Moderna e di particolare interesse è anche l’orchestrazione per l’uso di sonorità spesso allucinate che rappresentano bene il magma incandescente della memoria e dell’inconscio e per gli effetti ottenuti anche con strumenti particolari come il waterphone, impiegato soprattutto nelle colonne sonore dei film horror, e il flexatone il cui suono può dare delle sensazioni inquietanti. Infine anche la scrittura vocale segue l’evoluzione di Bibi che all’inizio presenta elementi di maggiore liricità per svilupparsi in forme molto più espressive che rappresentano il disagio del personaggio nel terzo dove anche Lumee canta dei suoni senza tempo o meglio come indicato in partitura Out of time (fuori dal tempo).

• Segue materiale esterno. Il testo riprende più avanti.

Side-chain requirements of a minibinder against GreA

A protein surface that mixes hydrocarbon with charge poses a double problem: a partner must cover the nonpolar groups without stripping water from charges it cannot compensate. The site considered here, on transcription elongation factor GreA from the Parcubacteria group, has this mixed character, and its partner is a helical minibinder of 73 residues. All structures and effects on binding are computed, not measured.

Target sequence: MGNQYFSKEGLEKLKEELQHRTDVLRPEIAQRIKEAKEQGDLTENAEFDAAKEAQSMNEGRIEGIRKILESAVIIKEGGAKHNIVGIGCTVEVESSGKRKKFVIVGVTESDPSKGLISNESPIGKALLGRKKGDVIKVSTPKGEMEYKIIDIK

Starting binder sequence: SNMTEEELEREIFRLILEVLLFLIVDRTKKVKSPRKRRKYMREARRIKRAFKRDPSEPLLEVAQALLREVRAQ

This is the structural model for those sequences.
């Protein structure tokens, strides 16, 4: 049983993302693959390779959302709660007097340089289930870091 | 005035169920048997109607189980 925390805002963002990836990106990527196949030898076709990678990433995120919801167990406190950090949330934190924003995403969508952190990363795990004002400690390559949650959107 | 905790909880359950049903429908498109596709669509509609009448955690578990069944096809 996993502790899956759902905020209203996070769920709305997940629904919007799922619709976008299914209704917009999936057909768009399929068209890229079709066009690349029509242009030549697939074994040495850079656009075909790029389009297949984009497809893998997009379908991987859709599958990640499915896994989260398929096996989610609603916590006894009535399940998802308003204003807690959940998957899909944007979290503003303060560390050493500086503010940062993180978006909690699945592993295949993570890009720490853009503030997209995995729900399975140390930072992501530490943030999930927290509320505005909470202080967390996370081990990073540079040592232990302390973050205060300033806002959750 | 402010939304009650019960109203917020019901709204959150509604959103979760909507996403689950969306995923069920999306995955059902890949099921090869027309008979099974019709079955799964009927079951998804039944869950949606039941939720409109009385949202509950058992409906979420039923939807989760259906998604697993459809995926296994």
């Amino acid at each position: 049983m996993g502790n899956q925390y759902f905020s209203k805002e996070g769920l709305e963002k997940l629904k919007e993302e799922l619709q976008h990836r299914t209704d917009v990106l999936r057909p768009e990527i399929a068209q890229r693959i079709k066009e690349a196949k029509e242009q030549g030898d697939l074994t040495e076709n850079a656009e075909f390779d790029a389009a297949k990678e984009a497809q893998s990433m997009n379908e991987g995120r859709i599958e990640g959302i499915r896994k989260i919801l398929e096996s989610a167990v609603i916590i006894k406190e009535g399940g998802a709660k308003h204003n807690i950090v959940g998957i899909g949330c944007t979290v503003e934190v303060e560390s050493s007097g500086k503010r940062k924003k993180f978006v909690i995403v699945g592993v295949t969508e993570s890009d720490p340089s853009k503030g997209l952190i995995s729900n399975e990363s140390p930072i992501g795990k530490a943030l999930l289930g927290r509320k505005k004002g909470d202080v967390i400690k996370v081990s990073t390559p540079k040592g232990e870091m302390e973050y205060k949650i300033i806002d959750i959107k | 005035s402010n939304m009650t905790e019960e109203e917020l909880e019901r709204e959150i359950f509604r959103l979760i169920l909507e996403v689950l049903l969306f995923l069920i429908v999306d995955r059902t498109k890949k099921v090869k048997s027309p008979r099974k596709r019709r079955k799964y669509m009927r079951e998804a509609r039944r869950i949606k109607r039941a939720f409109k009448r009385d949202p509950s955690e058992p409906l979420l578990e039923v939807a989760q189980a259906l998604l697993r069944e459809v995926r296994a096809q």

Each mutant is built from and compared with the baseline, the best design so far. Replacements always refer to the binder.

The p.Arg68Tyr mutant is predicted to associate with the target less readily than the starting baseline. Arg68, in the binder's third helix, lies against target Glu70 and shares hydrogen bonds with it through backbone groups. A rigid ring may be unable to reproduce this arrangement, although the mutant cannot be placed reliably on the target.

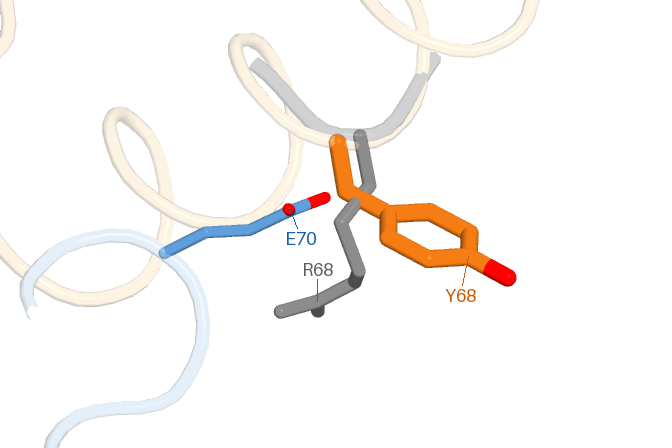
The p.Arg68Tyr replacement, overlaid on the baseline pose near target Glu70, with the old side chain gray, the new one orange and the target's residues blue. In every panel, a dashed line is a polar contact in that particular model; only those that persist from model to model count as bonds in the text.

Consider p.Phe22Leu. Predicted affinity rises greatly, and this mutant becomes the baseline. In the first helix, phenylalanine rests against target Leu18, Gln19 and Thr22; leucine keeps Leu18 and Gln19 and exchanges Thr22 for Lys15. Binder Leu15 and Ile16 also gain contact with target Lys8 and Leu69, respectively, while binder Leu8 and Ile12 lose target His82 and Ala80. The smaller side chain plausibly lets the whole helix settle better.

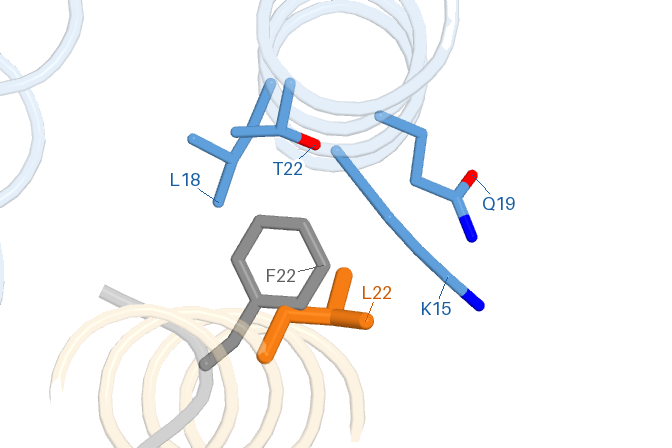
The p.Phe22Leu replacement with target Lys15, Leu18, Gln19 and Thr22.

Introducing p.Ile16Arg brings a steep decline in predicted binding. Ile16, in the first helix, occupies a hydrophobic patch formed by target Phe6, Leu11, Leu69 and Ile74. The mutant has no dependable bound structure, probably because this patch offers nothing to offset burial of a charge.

Ottima l’incisione, distribuita dalla Decca Gold, a partire dalla concertazione di Julian Wachner che riesce a far emergere tutte le caratteristiche di questa complessa partitura lavorando su ogni dettaglio ottenendo dall’orchestra delle sonorità adeguate ed effetti capaci di rendere l’atmosfera allucinata che, a volte, si crea attorno ai personaggi. Vocalmente solida e dotata di una voce omogenea con acuti squillanti, Anna Schubert è una Bibi particolarmente convincente dal punto di vista interpretativo. L’artista riesce a rendere bene la complessità del suo personaggio. Al suo fianco Rebecca Jo Loeb, voce dal timbro abbastanza chiaro e quasi sovrapponibile con quella della Schubert, nonostante sia un mezzosoprano, appare per questa ragione una Lumee pienamente convincente nel suo atteggiamento iperprotettivo nei confronti della donna e una forma di alter ego. Ottima infine la prova del Choir of Trinity Wall Street.